In some places, it’s dangerous to be who you really are even though hiding it can make you feel miserable. And even if you live in a trans-friendly area, it can be hard to get healthcare that meets your needs, your friends and family might not understand you, and your body might not cooperate when you try to make it match your gender identity.
I’ve had some significant challenges with my own transition. I transitioned as an adult, and it was hard for even my well-meaning family to get used to my new name and pronouns. I’ve had “friends” deny my transition was real or accuse me of only wanting to transition because it was “trendy.”
1. Being transgender has given me a unique perspective.
Although I’m male and always have been, I was raised as a girl/woman. Some of my cis female friends appreciate that they can talk to me about “women’s issues” that I’ve lived through, and I’m more aware than many people of the misogyny many cis women face from adolescence onward. I often feel as if I see the world through two sets of eyes: the point of view of the gender I was raised as and that of the one I really am. I love being able to see the world in ways that most people can’t.
2. Being transgender has helped my creativity.
As a fiction writer, I need to understand how to create unique characters. Being transgender has helped me with this more than anything else. As a child, I created imaginary friends who understood me and as a pre-transition adult, I created male personas to use online, often with their own backstories that felt very real to me. This was great preparation for writing novels!
3. Being transgender has given me a double dose of empathy.
I don’t believe that suffering is necessary, but sometimes it makes us want to protect others from the same fate. I know all too well what it’s like to feel invisible and alone, and that gives me a ton of empathy for anyone who feels that way today, whether they are trans or cis. Today, I empower trauma survivors and neurodiverse people of all gender identities to express themselves through writing. I wouldn’t have the passion for doing that without having had to stand up strongly for my true gender identity.
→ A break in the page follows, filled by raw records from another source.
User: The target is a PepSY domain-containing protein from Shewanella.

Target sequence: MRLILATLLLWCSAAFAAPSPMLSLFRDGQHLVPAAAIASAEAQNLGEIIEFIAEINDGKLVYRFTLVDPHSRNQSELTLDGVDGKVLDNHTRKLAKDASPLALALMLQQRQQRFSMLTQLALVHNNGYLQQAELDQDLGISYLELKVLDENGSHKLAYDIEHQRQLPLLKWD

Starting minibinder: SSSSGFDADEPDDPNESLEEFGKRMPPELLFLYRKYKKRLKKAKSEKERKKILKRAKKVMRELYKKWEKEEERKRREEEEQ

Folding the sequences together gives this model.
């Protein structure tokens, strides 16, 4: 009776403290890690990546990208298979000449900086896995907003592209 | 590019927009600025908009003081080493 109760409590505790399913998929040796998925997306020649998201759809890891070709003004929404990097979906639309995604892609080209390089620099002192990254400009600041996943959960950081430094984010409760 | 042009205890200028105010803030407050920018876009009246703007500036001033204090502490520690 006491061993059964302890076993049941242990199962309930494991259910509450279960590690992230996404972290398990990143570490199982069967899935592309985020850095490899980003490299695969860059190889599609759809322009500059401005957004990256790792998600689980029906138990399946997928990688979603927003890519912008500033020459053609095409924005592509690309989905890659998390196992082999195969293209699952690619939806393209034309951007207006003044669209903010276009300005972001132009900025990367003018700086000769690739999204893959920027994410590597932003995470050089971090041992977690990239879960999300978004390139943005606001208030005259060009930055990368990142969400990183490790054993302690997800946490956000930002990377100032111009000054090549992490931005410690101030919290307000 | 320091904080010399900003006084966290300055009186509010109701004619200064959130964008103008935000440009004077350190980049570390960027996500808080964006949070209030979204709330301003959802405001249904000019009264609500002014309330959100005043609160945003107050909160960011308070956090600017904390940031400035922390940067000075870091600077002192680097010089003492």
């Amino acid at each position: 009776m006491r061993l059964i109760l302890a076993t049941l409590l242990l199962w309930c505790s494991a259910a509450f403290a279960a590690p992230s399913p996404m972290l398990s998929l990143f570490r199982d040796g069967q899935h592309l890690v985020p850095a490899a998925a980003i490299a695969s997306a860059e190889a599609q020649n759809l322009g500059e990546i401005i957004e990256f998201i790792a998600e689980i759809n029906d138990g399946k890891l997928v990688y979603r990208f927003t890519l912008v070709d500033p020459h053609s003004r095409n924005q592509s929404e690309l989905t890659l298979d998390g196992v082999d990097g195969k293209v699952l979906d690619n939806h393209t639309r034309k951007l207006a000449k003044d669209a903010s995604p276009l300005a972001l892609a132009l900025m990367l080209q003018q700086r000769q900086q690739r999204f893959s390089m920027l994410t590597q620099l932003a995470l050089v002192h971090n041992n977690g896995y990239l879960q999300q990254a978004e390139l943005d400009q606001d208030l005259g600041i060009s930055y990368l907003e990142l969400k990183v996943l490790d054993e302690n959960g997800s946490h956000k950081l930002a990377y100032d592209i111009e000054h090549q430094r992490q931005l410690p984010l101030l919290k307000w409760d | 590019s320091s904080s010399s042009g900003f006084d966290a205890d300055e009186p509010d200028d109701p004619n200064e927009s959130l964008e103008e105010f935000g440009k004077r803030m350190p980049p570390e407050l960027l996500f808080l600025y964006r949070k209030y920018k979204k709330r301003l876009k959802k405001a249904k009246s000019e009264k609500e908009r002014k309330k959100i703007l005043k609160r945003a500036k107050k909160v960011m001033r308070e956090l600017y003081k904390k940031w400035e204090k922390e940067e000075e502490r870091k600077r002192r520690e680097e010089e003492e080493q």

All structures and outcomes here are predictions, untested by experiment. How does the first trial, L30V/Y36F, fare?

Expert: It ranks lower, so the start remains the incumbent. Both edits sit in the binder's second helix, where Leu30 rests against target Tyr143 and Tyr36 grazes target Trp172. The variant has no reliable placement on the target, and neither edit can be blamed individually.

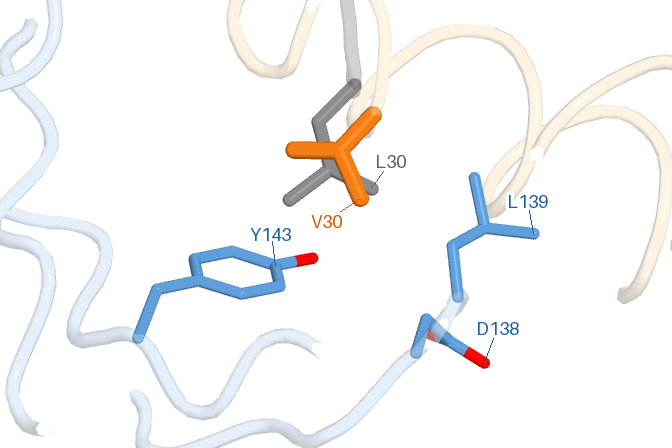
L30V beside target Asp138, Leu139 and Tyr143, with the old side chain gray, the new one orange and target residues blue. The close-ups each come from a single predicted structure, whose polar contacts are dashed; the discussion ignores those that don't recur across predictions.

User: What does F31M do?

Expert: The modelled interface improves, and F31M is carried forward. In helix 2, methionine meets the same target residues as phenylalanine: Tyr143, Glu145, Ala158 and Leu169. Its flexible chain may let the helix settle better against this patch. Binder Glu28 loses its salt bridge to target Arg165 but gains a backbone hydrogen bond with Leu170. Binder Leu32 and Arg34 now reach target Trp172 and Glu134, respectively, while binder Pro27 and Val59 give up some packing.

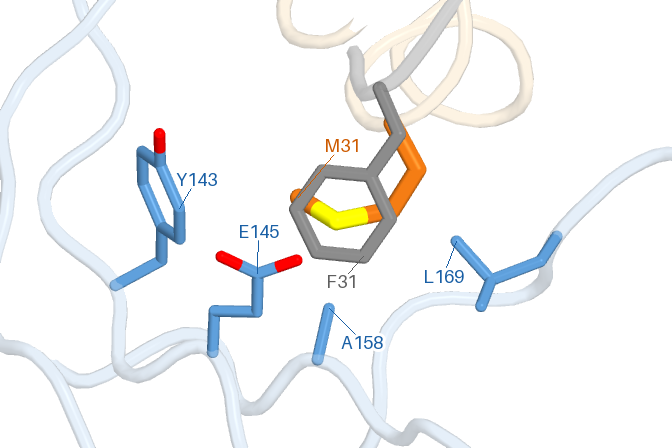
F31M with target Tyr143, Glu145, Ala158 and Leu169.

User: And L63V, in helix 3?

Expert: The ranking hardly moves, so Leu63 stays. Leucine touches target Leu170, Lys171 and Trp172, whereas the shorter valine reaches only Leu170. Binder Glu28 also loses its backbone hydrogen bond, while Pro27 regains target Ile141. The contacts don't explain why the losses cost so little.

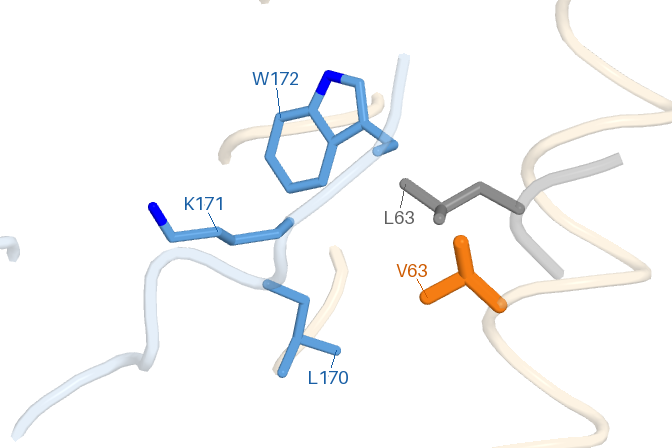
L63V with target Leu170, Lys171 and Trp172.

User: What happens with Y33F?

4. Being transgender has taught me the importance of authenticity.
As a transgender person who underwent medical transition, I’ve sacrificed a lot to be who I really am. I let go of dead weight — the people who didn’t understand and wanted to hold me back — and spent a lot of time and money on my transition. It was all worth it, because at the end, I got to be who I really am. My journey has taught me how important it is for all people to be themselves and how essential it is to forget about trying to please others so that we can be who we are meant to be.
5. Being transgender has taught me to stand up for myself.
I was always a quiet person who disliked conflict. I bottled up anger and then eventually fought back in unproductive ways, such as through screaming matches or by getting physical. That all changed when I began transitioning. I learned to speak up when I needed something thanks to the number of times the pharmacy screwed up my testosterone prescription!
6. Being transgender has allowed me to live without regrets.
I used to be sad that I hadn’t done some of the things I wanted to do earlier in life. But once I understood how being closeted and transgender impacted my life, I realized I couldn’t live the way I wanted to before my transition. I don’t have any regrets about my past now, and more importantly, none about the way I live my life today.
7. Being transgender has allowed me to make a specific impact on the world.
After spending my childhood feeling different, alone, and confused, I didn’t want any other child to feel like that. I’ve been able to do everything from working on an LGBTQ+-oriented crisis line to providing education for parents of young transgender kids. I’m able to help people in ways I’d never imagined, all because of my own experience as a transgender person.
8. Being transgender has helped me become more open-minded.
When I realized I was transgender, I also realized that a lot of things I’d taken for granted about myself weren’t true. I had assumed everyone else was right and I was a woman who believed she could do whatever men could, but I was wrong. That made me realize that I shouldn’t assume that my current beliefs are accurate. I’m more open-minded because of my personal experience than I would have been if I’d been who everyone said I was all along.
9. Being transgender has helped me be a better listener.
I know what it’s like for those whose voices aren’t heard, so I do my best to listen closely and carefully to what others have to say, especially if they’re talking about the ways they have been hurt.
10. Being transgender has helped me become a leader.
As someone who is openly transgender and willing to talk to others about my journey, I often inspire others. I also do my best to be an ally to others who are being mistreated because I know what it’s like to be made to feel powerless.
These are only some of the reasons that I’m grateful to be transgender this holiday season. What are the top reasons you are grateful to be who you are?